Lincoln Brunner

When I was a kid, I loved reading the paper, especially world news and the sports pages. The first journalist I remember reading in my local paper, the Rockford Register Star, was a sports columnist named Dave Albee. He was a great writer, and he lent a sense of humor and class to sports coverage that could otherwise be rote, vanilla page filler.

From Albee, I graduated to Mike Royko and Bernie Lincicome, two of the old lions at the Chicago Tribune. I ate up their syntax, their use of wit and language. I loved absorbing how much they knew about Chicago -- for a Rockford kid 70 miles away, the biggest of known cities. A lot of the old names from the 80s still permeate my memory -- Georgie Anne Geyer, Russell Baker, Peggy Noonan, P.J. O'Rourke, Anna Quindlen. Their writing and reporting left a mark on me because it rose above the fray in its intelligence, its insight into life and politics and people. In recent years, the work of Donald Miller and Timothy Keller (two of the best Christian writers working right now) has captured my imagination, as well as that of Philip Yancey, David Platt, Dallas Willard, Brennan Manning and others.

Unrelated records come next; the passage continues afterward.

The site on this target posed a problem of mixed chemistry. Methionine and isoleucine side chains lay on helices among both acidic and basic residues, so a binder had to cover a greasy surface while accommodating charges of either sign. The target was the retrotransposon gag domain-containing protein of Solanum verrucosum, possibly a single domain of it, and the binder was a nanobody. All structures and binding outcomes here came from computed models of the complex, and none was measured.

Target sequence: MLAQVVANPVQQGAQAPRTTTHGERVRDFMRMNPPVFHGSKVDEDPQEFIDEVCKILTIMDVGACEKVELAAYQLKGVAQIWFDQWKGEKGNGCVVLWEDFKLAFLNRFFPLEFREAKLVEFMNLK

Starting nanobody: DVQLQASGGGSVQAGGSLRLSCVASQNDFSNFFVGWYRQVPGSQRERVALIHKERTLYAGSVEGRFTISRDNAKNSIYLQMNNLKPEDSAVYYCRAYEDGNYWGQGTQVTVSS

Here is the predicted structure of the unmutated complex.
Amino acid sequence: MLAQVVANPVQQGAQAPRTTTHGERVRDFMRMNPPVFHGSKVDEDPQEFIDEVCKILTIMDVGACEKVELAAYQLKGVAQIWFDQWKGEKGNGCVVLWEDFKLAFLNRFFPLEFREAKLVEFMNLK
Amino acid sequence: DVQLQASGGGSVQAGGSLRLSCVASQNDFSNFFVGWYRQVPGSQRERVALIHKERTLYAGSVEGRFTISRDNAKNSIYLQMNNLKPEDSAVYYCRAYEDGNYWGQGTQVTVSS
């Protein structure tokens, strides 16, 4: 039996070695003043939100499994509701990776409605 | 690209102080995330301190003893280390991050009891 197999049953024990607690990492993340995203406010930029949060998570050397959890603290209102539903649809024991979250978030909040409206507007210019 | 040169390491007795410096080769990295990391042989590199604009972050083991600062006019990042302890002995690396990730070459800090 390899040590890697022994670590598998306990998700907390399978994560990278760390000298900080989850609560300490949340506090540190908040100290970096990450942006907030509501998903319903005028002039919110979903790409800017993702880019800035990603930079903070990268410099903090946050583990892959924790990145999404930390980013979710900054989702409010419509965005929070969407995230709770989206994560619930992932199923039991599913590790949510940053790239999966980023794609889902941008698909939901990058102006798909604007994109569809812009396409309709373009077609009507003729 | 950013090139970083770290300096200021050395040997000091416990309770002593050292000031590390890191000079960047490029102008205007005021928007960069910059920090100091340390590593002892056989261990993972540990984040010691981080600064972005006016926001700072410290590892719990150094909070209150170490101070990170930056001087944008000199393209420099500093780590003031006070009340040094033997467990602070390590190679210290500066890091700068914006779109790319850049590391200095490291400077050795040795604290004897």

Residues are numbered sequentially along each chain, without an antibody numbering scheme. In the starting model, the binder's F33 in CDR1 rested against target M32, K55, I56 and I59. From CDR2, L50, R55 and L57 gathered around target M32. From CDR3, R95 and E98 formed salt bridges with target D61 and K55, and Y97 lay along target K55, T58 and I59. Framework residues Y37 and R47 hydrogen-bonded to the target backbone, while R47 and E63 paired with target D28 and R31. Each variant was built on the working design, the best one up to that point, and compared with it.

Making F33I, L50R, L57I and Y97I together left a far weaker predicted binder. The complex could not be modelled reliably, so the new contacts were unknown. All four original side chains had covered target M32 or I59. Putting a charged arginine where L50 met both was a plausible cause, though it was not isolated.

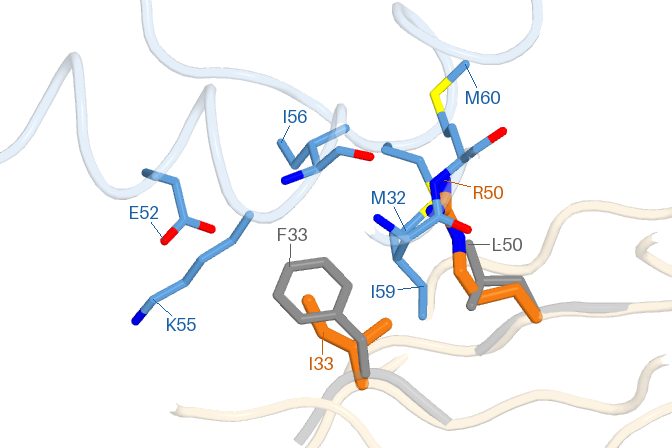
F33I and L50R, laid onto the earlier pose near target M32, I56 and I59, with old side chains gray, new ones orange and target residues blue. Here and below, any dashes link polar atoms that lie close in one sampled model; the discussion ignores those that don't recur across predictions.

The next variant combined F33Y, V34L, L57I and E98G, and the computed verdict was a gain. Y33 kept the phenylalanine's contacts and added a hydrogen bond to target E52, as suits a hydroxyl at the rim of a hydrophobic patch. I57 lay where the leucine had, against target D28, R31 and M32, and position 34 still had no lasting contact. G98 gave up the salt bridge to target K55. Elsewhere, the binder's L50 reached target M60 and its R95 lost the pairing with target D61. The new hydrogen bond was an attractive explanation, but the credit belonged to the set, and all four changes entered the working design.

That's what I want to do with my reporting and book writing. I want to write about people whose stories focus a sharp light on the human condition, and specifically what God is doing to cut through the garbage that hampers so much of what we view as reality. There is a God. He is at work incessantly to bring people to himself and transform them into the image of his son, Jesus -- the only person truly worth emulating.

That's why I report. That's why I write. Thanks for reading.